How to complete this task —
Restate, exactly as written, the entries below from the line that holds "User: What's the" through the line that holds "The two are". Pictures are not part of the copy.

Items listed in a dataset
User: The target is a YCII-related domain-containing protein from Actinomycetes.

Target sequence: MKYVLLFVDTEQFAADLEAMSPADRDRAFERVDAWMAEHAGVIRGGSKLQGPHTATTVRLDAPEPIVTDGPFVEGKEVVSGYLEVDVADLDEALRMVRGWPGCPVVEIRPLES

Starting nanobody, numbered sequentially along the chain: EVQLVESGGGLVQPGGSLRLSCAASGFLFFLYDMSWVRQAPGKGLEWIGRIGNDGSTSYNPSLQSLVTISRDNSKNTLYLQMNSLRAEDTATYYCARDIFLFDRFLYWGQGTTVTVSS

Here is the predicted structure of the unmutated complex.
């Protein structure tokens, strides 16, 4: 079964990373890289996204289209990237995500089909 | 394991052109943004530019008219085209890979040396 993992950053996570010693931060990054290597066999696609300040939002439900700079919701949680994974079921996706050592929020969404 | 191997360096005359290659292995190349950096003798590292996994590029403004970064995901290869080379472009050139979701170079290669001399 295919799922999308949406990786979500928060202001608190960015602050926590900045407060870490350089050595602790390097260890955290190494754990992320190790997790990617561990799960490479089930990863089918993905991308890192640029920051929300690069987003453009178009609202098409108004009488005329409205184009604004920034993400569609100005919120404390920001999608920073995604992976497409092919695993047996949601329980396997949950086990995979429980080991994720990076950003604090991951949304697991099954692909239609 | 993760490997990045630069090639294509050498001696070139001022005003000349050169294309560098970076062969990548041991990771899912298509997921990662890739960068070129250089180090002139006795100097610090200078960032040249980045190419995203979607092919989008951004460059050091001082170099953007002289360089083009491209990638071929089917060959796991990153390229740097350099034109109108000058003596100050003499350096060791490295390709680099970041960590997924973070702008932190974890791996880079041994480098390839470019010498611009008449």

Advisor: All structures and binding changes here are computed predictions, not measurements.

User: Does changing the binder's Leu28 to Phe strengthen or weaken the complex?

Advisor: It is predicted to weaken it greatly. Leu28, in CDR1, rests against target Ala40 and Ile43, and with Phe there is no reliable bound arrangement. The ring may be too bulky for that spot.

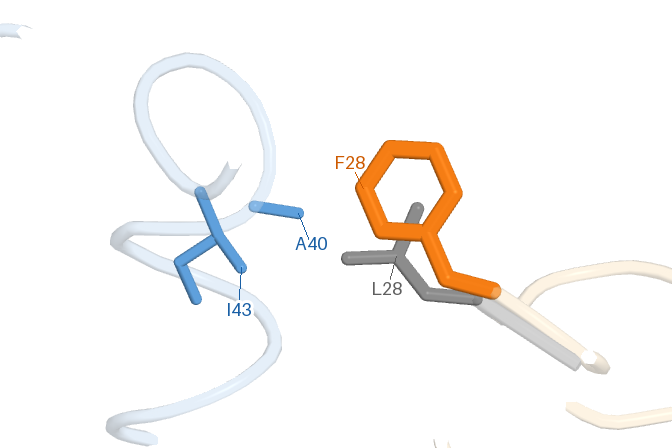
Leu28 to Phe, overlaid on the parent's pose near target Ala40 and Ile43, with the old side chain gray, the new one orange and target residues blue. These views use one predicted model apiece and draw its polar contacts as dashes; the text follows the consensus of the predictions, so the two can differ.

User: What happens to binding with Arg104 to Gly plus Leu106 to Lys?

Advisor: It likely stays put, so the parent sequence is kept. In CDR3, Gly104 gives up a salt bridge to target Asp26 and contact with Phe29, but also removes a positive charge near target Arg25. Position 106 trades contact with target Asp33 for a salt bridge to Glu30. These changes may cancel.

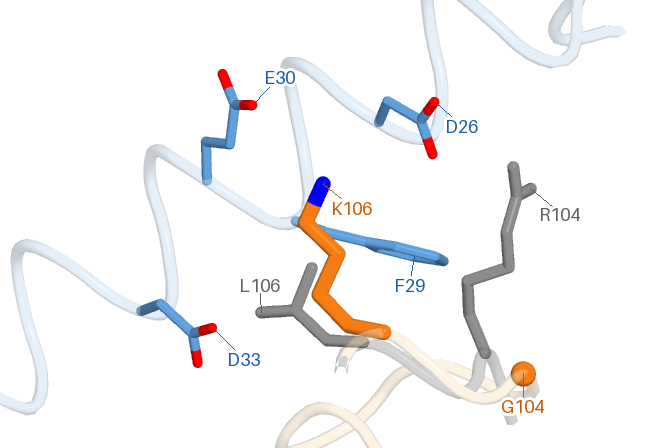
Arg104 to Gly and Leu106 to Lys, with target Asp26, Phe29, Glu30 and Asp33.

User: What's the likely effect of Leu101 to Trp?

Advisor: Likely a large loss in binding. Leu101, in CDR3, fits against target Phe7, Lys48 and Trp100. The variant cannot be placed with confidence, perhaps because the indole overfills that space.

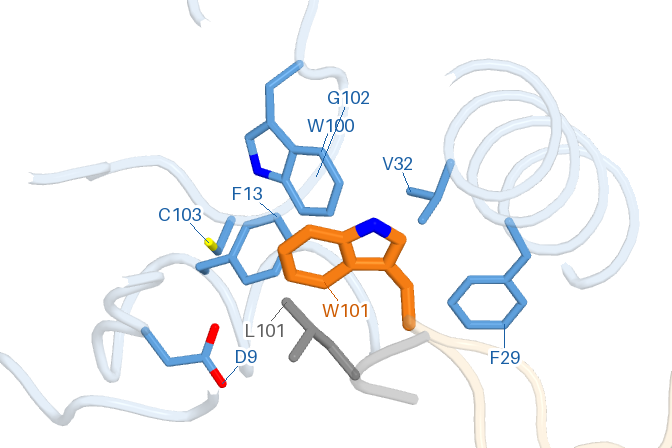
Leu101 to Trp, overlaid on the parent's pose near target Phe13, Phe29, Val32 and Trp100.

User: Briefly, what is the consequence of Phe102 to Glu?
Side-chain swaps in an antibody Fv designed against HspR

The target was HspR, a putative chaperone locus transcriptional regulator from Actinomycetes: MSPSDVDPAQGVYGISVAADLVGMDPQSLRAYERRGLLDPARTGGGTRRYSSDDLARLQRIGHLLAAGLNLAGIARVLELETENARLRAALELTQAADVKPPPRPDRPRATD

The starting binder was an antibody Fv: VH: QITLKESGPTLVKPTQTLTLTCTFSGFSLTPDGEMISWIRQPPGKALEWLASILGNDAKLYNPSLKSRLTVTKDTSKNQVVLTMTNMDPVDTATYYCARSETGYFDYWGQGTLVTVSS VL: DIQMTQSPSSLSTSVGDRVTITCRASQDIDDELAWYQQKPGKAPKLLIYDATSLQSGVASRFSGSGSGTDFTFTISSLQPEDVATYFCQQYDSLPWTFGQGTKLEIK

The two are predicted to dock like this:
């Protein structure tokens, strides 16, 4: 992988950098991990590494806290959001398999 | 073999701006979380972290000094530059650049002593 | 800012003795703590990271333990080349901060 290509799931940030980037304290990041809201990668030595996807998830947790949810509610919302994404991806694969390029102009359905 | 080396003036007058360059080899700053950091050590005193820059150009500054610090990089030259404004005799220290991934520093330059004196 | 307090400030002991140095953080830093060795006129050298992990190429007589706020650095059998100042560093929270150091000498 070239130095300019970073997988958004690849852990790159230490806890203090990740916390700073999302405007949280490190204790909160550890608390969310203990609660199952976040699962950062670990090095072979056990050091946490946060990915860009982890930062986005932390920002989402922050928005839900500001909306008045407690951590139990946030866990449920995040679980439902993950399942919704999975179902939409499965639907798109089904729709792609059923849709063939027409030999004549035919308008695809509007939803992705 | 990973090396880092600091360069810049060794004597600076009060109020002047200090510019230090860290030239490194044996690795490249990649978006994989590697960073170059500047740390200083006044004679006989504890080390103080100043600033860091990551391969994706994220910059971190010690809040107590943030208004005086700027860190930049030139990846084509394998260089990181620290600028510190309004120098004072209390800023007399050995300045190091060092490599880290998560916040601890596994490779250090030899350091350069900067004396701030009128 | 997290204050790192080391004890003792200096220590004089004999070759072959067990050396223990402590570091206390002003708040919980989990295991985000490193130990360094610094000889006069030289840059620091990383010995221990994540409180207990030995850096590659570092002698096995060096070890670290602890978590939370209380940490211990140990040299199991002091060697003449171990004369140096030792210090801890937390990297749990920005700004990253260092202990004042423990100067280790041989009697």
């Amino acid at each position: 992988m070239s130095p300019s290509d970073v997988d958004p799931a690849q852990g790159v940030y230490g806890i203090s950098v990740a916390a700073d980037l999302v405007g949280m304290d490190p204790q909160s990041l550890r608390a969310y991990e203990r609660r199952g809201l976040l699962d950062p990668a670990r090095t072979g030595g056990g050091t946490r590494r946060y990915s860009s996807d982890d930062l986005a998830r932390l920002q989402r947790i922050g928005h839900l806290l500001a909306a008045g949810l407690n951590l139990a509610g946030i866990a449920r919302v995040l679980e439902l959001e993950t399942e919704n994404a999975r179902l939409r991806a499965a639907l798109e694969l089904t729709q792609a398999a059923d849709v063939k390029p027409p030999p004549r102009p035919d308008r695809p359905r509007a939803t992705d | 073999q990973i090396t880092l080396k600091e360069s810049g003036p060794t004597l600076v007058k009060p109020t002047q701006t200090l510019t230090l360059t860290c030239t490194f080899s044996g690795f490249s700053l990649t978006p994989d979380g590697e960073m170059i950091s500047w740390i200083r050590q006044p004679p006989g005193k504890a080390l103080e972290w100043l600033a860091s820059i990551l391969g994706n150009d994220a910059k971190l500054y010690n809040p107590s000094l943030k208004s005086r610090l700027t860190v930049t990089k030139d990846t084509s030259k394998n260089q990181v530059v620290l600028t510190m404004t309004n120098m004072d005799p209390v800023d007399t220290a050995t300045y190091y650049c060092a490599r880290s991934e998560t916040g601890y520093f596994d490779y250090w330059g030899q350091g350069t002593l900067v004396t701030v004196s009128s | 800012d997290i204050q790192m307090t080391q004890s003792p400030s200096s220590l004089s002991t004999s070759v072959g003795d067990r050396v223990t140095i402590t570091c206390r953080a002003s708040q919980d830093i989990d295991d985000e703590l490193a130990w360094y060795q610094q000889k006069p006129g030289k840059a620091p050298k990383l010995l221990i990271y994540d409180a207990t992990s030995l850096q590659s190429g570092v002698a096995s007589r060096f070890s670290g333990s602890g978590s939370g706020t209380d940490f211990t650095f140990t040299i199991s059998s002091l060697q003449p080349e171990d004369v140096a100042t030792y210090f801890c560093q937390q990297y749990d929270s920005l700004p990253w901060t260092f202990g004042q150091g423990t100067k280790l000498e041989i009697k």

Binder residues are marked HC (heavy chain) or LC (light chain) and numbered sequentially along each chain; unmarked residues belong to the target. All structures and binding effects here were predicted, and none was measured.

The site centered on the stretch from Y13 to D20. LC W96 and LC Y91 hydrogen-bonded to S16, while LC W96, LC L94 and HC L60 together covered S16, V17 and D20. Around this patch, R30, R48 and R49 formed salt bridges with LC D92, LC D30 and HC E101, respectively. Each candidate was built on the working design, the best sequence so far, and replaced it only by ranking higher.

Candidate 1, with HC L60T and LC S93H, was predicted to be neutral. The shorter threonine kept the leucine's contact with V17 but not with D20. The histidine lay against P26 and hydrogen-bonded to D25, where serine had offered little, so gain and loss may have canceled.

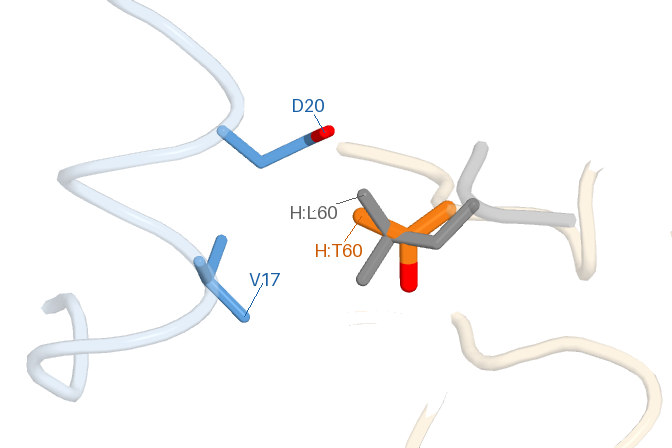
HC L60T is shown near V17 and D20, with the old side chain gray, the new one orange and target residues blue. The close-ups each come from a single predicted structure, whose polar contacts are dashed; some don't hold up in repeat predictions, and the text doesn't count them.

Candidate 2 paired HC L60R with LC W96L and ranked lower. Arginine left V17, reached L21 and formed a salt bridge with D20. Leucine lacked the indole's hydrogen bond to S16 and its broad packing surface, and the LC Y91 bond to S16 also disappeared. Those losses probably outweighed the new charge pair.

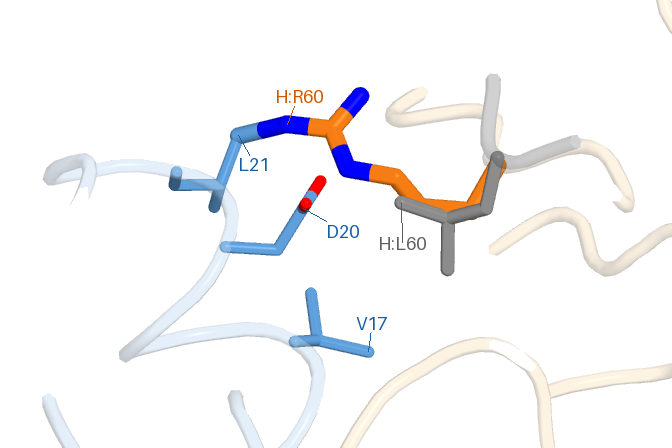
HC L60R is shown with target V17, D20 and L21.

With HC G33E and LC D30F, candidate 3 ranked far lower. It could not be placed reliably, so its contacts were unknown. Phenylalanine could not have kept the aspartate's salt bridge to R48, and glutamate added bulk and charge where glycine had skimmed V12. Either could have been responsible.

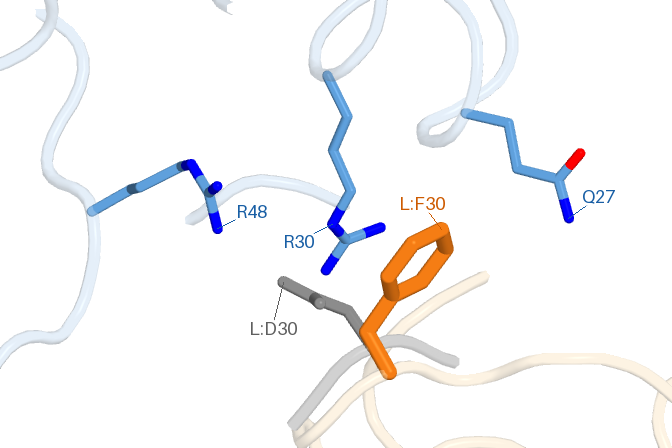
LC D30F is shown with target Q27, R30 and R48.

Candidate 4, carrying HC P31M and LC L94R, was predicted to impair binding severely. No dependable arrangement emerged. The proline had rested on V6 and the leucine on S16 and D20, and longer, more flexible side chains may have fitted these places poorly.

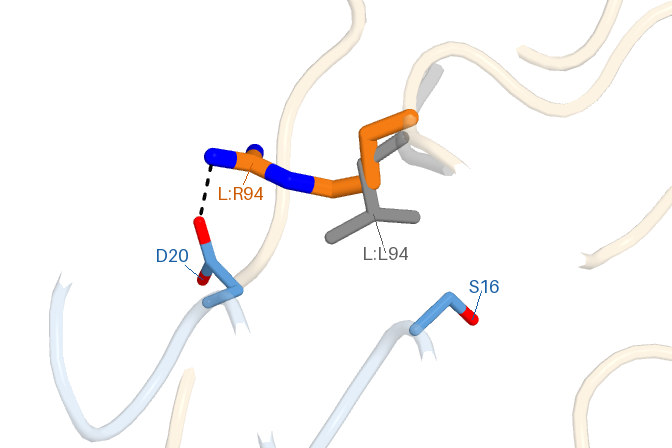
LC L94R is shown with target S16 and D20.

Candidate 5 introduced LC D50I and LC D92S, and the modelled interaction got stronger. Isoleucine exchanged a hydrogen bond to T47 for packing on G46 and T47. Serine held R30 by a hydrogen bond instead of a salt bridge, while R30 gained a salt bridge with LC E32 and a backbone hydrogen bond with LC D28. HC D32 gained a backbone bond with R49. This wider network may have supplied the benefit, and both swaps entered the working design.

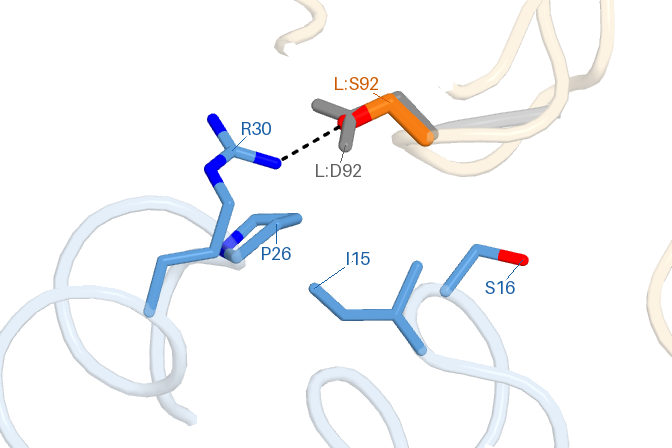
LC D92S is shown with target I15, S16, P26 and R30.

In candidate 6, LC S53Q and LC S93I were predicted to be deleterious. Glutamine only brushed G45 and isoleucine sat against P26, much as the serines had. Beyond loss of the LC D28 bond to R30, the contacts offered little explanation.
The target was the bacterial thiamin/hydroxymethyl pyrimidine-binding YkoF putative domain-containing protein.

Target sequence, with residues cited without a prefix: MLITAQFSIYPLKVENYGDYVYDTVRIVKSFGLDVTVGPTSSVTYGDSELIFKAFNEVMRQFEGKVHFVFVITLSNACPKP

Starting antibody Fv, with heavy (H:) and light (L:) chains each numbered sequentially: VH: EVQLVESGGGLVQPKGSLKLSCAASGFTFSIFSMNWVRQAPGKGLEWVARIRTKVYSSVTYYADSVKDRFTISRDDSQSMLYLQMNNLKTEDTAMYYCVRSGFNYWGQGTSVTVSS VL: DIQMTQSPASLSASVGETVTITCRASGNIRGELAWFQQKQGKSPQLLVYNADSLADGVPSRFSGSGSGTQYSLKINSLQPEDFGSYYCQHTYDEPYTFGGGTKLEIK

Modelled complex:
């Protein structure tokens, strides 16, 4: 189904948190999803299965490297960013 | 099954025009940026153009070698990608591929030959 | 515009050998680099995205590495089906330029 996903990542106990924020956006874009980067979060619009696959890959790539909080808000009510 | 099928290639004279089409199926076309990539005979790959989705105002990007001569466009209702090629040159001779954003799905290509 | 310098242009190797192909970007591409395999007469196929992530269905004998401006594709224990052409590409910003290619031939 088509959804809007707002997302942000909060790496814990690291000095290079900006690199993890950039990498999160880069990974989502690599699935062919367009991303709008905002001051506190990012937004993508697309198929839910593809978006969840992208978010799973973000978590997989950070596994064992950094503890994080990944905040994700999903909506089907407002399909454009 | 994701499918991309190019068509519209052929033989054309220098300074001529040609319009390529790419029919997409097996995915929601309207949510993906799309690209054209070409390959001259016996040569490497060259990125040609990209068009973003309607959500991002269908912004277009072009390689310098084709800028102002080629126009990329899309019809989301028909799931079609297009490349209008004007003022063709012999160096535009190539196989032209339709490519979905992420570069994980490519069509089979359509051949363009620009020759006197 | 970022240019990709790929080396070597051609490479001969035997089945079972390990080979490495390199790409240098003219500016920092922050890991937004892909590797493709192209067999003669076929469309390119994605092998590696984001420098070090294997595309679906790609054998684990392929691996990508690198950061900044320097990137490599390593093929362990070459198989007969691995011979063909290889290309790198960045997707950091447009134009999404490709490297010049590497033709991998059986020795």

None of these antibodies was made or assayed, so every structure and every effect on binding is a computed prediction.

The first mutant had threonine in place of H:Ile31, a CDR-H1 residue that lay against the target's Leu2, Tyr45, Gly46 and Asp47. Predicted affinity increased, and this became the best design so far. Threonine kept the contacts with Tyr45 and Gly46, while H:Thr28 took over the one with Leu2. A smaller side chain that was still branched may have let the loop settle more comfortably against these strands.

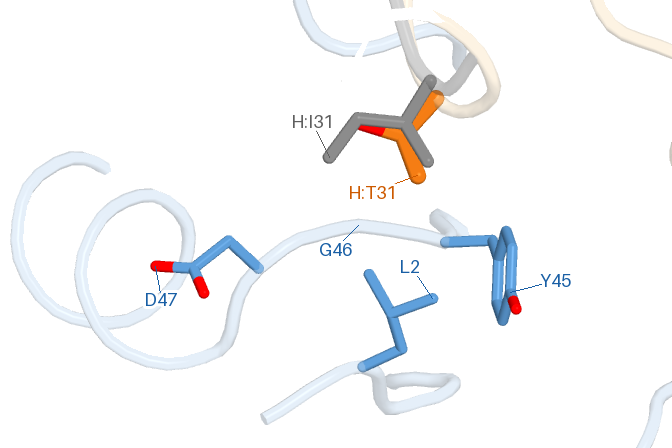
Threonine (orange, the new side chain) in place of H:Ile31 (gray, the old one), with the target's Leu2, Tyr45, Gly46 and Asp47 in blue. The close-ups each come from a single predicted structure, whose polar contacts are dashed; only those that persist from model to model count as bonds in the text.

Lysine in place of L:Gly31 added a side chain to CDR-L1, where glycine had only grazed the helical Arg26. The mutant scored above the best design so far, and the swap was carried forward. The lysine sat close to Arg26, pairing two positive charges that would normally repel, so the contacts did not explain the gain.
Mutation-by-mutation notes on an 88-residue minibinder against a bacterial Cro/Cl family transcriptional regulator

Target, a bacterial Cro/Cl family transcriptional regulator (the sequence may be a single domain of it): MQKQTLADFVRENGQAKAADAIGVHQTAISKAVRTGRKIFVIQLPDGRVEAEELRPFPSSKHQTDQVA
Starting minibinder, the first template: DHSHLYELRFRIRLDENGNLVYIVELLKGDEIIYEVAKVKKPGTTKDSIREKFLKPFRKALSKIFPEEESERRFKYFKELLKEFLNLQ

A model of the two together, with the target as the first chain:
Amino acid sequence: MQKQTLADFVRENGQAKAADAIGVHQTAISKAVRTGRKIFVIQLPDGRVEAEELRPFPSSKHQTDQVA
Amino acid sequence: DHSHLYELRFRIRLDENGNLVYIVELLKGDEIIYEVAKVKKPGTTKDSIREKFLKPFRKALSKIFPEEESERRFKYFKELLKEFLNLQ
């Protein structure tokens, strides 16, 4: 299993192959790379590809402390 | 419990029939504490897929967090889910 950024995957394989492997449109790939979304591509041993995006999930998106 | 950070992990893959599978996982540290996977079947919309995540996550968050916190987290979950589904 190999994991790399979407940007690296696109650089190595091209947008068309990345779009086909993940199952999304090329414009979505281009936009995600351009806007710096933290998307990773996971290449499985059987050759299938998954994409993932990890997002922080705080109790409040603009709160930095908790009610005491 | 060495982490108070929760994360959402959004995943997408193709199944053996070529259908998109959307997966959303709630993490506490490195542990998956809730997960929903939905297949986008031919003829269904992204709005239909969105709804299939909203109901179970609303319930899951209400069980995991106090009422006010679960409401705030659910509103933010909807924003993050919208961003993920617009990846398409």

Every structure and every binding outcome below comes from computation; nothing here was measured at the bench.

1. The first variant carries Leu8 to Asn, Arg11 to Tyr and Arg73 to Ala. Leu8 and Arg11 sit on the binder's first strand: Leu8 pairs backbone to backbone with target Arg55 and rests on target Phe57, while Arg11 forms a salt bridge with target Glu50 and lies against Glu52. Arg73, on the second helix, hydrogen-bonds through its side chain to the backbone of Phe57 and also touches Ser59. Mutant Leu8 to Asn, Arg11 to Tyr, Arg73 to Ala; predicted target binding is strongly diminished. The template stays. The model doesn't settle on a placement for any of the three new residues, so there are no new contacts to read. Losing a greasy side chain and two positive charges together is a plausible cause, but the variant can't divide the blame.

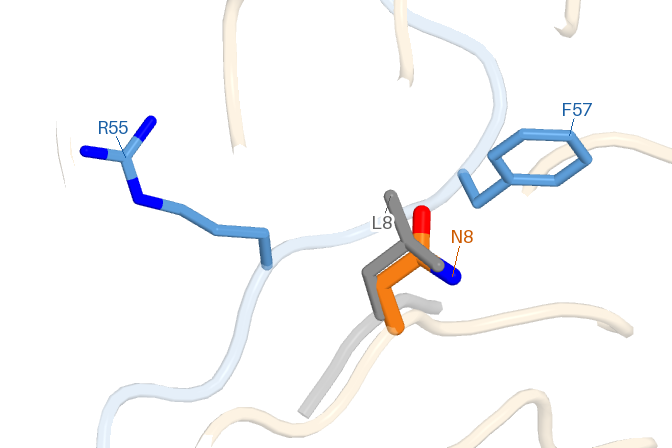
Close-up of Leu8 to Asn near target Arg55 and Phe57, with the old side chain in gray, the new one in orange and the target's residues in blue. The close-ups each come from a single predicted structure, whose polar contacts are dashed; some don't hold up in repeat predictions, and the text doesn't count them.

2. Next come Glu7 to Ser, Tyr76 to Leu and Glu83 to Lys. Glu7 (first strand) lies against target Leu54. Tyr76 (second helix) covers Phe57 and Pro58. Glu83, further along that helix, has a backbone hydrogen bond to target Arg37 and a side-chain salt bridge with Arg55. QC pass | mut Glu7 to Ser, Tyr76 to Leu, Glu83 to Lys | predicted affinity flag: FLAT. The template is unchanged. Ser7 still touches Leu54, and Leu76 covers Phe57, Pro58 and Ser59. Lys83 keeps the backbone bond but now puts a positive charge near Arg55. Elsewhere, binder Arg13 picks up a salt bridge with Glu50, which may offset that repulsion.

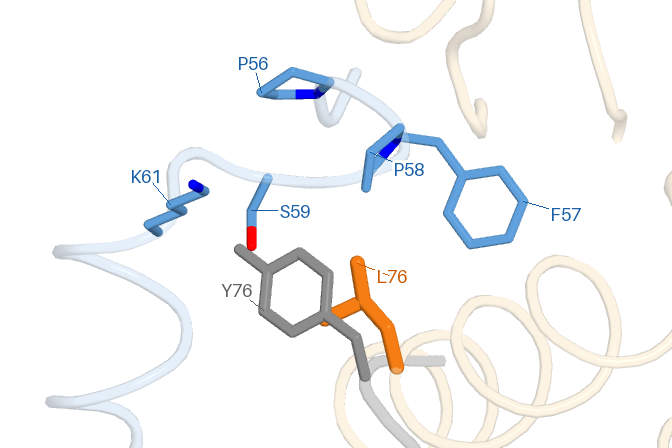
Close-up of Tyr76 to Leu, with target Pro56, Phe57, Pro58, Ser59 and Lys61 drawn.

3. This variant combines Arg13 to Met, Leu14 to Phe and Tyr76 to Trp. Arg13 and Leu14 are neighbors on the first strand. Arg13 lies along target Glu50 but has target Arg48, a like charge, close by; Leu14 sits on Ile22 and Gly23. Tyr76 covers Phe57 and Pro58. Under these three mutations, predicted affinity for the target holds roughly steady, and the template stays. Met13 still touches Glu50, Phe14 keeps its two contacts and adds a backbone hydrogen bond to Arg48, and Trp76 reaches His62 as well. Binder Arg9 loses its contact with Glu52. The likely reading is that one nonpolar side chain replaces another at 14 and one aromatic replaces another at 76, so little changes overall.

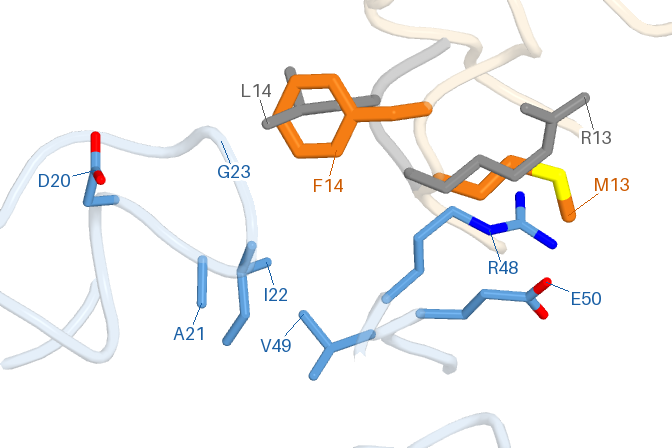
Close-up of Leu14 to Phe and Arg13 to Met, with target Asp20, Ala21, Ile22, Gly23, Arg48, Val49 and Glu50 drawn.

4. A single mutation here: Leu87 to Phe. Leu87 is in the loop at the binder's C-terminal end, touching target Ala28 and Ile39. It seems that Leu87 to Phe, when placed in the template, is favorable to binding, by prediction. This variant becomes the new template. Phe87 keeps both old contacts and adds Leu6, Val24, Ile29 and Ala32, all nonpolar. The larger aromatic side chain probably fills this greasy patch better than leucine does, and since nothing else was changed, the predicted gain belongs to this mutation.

Solution —
User: What's the likely effect of Leu101 to Trp?

Advisor: Likely a large loss in binding. Leu101, in CDR3, fits against target Phe7, Lys48 and Trp100. The variant cannot be placed with confidence, perhaps because the indole overfills that space.

Leu101 to Trp, overlaid on the parent's pose near target Phe13, Phe29, Val32 and Trp100.

User: Briefly, what is the consequence of Phe102 to Glu?
Side-chain swaps in an antibody Fv designed against HspR

The target was HspR, a putative chaperone locus transcriptional regulator from Actinomycetes: MSPSDVDPAQGVYGISVAADLVGMDPQSLRAYERRGLLDPARTGGGTRRYSSDDLARLQRIGHLLAAGLNLAGIARVLELETENARLRAALELTQAADVKPPPRPDRPRATD

The starting binder was an antibody Fv: VH: QITLKESGPTLVKPTQTLTLTCTFSGFSLTPDGEMISWIRQPPGKALEWLASILGNDAKLYNPSLKSRLTVTKDTSKNQVVLTMTNMDPVDTATYYCARSETGYFDYWGQGTLVTVSS VL: DIQMTQSPSSLSTSVGDRVTITCRASQDIDDELAWYQQKPGKAPKLLIYDATSLQSGVASRFSGSGSGTDFTFTISSLQPEDVATYFCQQYDSLPWTFGQGTKLEIK

The two are predicted to dock like this:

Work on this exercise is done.